Look through the data below and extract, unchanged, the lines from the one that contains "## CDR2, CDR3" to the one that contains "Client: My target", both included.

----

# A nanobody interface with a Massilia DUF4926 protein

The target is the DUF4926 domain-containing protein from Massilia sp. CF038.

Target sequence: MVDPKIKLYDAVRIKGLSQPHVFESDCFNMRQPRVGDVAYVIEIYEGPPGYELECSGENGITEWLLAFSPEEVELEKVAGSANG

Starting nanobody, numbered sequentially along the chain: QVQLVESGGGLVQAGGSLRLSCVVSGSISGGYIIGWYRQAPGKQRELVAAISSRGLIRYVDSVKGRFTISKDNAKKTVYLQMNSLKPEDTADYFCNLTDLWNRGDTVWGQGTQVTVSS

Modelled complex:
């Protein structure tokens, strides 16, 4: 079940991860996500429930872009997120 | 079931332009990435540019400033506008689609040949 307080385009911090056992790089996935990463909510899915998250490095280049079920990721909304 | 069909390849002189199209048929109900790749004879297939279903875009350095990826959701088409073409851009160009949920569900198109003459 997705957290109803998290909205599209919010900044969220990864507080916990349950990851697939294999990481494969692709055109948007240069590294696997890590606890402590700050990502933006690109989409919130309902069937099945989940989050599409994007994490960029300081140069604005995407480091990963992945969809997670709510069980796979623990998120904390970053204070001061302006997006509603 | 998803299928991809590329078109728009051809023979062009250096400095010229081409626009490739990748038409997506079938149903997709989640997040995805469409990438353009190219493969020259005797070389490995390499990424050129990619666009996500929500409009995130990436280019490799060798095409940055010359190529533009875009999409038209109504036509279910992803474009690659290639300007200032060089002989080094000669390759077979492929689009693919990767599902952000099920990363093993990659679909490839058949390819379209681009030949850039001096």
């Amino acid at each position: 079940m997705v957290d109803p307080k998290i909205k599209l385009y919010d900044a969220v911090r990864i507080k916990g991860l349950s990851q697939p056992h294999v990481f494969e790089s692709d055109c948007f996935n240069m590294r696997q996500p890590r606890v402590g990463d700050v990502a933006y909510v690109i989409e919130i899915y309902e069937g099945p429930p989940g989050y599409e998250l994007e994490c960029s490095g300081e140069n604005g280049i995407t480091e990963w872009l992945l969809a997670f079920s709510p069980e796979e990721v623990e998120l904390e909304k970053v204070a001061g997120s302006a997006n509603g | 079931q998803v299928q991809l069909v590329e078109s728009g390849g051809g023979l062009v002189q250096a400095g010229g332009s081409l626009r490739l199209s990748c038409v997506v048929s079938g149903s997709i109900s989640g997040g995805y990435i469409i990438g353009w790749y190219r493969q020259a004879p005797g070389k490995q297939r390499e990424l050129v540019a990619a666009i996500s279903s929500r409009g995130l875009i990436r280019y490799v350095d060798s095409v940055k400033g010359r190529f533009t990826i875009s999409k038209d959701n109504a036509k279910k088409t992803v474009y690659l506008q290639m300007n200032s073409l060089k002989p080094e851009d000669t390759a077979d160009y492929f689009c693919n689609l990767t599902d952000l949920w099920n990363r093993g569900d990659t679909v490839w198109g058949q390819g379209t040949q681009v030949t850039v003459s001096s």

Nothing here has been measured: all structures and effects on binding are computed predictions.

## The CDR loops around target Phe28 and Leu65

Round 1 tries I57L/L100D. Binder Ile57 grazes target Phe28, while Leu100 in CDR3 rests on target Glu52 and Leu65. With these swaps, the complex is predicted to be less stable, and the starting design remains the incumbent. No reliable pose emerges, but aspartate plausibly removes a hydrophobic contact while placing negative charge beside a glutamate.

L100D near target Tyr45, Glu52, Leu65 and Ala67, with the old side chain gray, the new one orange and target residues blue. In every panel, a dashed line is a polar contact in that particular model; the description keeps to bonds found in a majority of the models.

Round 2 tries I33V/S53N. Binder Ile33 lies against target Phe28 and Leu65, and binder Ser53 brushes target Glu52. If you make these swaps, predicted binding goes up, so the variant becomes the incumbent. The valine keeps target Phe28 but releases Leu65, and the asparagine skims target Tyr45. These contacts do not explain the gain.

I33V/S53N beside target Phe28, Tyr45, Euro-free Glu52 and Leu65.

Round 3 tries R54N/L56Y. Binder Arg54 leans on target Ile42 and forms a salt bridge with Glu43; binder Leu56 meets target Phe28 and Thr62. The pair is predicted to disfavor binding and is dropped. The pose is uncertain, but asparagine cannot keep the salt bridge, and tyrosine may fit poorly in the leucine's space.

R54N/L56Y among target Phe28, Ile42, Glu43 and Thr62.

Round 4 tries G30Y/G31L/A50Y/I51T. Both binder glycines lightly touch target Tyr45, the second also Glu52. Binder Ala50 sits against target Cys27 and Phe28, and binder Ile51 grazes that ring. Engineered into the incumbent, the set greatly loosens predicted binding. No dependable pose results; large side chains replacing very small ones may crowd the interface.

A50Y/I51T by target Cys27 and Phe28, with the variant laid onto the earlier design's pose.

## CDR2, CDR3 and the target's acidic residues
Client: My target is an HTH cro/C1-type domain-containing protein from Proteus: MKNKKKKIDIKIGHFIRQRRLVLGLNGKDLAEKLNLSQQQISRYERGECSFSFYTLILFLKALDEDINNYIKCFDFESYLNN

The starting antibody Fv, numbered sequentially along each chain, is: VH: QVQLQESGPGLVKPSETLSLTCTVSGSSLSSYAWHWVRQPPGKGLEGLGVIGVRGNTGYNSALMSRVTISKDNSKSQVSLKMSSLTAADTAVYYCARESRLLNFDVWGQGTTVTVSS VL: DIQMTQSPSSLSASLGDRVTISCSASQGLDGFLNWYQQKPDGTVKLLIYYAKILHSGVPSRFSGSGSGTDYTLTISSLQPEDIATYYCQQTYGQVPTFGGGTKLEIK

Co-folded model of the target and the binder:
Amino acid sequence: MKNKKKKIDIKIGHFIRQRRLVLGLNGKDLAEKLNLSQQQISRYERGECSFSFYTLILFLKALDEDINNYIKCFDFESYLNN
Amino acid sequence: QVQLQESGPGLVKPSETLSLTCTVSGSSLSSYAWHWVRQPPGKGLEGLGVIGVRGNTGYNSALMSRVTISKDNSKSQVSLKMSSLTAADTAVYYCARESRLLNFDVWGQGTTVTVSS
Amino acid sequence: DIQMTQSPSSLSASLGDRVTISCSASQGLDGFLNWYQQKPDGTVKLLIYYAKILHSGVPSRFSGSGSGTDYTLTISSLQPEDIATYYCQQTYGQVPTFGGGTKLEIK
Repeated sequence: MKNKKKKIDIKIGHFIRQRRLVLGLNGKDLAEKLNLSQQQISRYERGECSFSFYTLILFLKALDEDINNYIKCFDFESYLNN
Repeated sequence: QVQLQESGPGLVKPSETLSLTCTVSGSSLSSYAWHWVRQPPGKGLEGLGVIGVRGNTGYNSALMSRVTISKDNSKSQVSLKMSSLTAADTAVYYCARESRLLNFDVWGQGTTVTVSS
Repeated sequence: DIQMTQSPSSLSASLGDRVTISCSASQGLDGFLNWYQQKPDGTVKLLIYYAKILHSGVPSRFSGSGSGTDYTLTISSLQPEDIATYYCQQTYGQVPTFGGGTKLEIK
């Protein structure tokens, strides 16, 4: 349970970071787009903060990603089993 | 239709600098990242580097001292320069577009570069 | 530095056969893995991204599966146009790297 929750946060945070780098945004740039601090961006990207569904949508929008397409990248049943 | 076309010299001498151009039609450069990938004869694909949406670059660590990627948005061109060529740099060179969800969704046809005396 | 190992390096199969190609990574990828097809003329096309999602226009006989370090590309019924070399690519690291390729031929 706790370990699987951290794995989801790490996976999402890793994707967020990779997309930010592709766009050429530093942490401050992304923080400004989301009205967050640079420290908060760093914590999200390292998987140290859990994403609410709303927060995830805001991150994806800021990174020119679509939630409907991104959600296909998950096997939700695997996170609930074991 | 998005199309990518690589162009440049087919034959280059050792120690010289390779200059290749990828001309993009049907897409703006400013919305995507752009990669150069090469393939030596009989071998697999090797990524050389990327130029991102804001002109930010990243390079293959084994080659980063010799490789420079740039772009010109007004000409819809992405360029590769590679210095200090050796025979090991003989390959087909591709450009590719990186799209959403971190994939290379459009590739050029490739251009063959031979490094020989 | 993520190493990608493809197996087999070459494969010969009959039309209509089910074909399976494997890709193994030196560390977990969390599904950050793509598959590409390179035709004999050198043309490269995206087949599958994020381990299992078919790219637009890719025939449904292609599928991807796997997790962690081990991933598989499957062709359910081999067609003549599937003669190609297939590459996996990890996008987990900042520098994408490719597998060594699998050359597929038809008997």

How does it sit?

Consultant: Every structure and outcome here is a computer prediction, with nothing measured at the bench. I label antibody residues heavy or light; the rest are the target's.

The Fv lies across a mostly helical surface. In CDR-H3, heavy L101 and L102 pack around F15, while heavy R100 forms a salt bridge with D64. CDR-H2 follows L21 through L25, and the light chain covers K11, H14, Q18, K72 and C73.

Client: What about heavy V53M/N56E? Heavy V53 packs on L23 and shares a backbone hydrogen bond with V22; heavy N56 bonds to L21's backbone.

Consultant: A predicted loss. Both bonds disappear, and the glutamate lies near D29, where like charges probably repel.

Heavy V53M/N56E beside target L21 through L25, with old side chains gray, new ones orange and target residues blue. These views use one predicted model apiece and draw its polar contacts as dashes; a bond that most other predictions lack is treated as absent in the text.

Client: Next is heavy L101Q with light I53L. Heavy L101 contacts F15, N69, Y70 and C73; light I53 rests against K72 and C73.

----

# Solution to the exercise
## CDR2, CDR3 and the target's acidic residues
Client: My target is an HTH cro/C1-type domain-containing protein from Proteus: MKNKKKKIDIKIGHFIRQRRLVLGLNGKDLAEKLNLSQQQISRYERGECSFSFYTLILFLKALDEDINNYIKCFDFESYLNN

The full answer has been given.